Beginning with the first line, transcribe the entries below exactly through the line containing "The two are", inclusive.

++++ The data ++++

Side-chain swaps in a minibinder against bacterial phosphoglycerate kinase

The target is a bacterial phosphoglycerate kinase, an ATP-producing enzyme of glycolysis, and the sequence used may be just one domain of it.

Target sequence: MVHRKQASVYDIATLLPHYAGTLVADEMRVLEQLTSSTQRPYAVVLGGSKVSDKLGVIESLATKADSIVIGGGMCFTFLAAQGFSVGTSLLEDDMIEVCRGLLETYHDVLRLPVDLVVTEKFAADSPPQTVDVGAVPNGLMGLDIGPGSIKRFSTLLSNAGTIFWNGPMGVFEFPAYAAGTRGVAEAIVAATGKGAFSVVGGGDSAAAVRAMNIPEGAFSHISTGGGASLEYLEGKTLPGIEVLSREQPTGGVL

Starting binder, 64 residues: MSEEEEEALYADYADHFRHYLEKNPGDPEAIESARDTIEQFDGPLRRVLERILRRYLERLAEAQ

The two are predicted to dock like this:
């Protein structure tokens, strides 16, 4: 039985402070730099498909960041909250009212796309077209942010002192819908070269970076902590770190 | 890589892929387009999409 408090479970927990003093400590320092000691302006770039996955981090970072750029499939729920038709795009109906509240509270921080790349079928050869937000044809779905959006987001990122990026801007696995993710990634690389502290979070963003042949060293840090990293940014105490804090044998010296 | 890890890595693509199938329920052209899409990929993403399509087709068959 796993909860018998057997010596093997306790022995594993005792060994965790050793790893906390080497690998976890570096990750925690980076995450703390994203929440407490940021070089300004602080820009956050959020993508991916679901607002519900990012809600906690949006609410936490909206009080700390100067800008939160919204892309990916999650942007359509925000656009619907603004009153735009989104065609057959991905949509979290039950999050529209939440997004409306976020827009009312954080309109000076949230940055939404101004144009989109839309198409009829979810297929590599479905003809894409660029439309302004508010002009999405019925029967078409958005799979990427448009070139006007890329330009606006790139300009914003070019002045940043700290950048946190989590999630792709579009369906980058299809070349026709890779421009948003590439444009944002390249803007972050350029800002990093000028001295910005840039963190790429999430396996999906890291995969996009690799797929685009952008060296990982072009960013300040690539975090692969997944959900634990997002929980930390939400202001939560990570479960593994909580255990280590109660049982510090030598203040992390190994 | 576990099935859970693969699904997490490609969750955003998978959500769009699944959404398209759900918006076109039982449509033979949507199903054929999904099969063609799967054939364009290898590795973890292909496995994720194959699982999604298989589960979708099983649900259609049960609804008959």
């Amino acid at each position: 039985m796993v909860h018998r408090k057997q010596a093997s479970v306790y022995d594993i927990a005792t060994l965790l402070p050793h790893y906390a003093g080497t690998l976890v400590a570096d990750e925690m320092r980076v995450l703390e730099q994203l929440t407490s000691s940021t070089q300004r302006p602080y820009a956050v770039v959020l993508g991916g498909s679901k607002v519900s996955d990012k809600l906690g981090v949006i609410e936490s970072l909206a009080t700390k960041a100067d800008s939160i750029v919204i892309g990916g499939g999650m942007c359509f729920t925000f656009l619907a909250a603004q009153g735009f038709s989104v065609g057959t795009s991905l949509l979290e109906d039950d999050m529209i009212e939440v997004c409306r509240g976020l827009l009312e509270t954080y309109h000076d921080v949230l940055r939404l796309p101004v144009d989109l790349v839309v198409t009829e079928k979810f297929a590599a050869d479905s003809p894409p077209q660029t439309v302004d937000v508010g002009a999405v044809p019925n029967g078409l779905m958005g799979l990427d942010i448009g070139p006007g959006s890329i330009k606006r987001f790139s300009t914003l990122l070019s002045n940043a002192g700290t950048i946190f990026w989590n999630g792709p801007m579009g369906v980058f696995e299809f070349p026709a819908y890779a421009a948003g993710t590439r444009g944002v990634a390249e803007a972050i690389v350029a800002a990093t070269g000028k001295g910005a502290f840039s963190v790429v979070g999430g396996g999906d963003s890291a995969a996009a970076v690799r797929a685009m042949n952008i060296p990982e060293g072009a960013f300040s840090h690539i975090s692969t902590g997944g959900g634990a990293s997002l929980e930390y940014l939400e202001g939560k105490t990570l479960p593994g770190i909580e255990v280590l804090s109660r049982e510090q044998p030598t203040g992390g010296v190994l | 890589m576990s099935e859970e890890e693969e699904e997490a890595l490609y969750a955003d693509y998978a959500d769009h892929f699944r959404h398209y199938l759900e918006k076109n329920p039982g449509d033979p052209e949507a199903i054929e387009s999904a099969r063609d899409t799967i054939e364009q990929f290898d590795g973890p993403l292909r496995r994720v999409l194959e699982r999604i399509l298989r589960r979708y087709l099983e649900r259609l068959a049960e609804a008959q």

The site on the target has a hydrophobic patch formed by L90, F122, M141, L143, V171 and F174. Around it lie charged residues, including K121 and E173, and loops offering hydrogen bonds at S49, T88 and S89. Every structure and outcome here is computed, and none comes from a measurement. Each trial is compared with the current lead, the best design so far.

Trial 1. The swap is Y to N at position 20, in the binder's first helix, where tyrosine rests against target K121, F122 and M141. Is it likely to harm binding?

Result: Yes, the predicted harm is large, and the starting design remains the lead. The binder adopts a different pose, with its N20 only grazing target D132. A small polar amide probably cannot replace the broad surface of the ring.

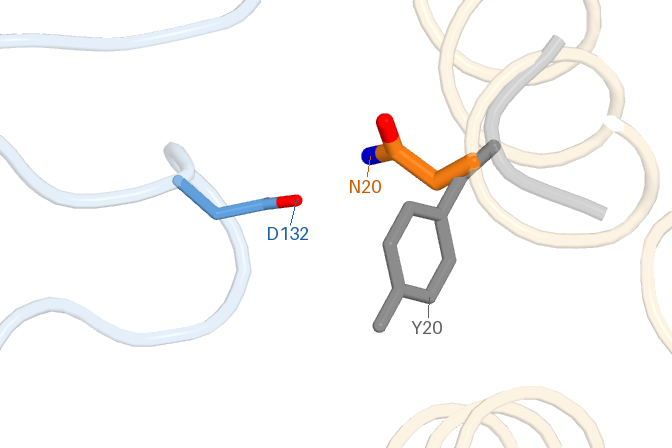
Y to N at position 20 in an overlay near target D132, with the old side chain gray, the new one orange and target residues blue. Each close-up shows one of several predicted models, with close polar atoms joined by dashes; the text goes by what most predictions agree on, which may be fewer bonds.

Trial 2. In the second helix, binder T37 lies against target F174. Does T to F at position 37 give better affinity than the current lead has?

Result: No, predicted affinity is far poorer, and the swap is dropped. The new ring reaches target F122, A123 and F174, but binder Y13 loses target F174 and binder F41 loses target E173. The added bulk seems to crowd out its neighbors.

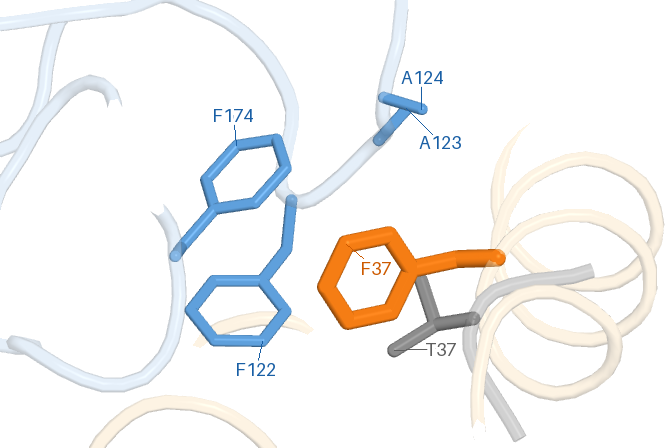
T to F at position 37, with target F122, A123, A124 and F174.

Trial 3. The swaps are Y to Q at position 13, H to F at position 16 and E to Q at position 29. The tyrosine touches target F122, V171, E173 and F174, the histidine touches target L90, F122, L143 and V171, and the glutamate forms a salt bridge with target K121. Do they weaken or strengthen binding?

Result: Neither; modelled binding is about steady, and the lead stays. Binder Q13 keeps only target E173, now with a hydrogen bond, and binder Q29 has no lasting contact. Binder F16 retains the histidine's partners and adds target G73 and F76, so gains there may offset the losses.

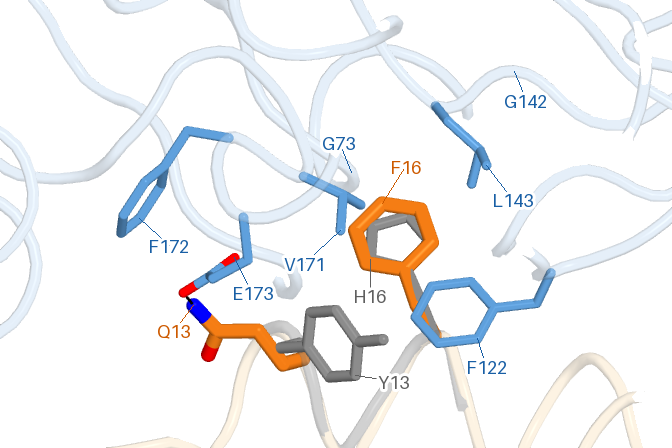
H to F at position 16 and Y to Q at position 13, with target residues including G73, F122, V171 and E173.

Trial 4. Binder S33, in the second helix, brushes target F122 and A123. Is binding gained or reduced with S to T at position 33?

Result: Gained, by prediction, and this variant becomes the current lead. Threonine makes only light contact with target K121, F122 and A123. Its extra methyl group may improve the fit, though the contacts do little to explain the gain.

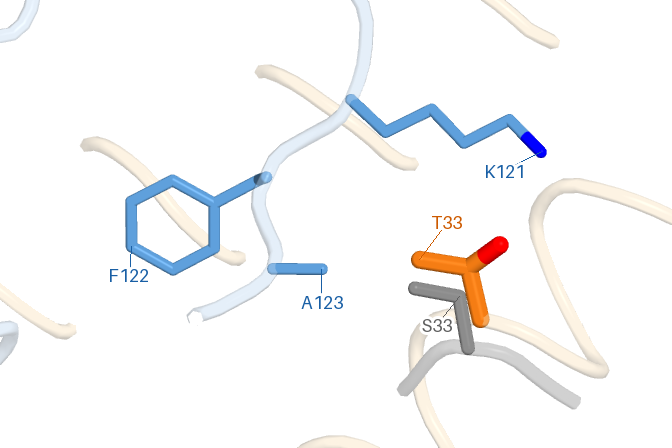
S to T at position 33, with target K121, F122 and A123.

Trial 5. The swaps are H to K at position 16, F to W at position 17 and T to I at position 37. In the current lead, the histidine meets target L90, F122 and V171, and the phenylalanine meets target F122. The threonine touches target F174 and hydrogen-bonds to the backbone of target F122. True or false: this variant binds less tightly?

++++

**Solved exercise**
Side-chain swaps in a minibinder against bacterial phosphoglycerate kinase

The target is a bacterial phosphoglycerate kinase, an ATP-producing enzyme of glycolysis, and the sequence used may be just one domain of it.

Target sequence: MVHRKQASVYDIATLLPHYAGTLVADEMRVLEQLTSSTQRPYAVVLGGSKVSDKLGVIESLATKADSIVIGGGMCFTFLAAQGFSVGTSLLEDDMIEVCRGLLETYHDVLRLPVDLVVTEKFAADSPPQTVDVGAVPNGLMGLDIGPGSIKRFSTLLSNAGTIFWNGPMGVFEFPAYAAGTRGVAEAIVAATGKGAFSVVGGGDSAAAVRAMNIPEGAFSHISTGGGASLEYLEGKTLPGIEVLSREQPTGGVL

Starting binder, 64 residues: MSEEEEEALYADYADHFRHYLEKNPGDPEAIESARDTIEQFDGPLRRVLERILRRYLERLAEAQ

The two are predicted to dock like this:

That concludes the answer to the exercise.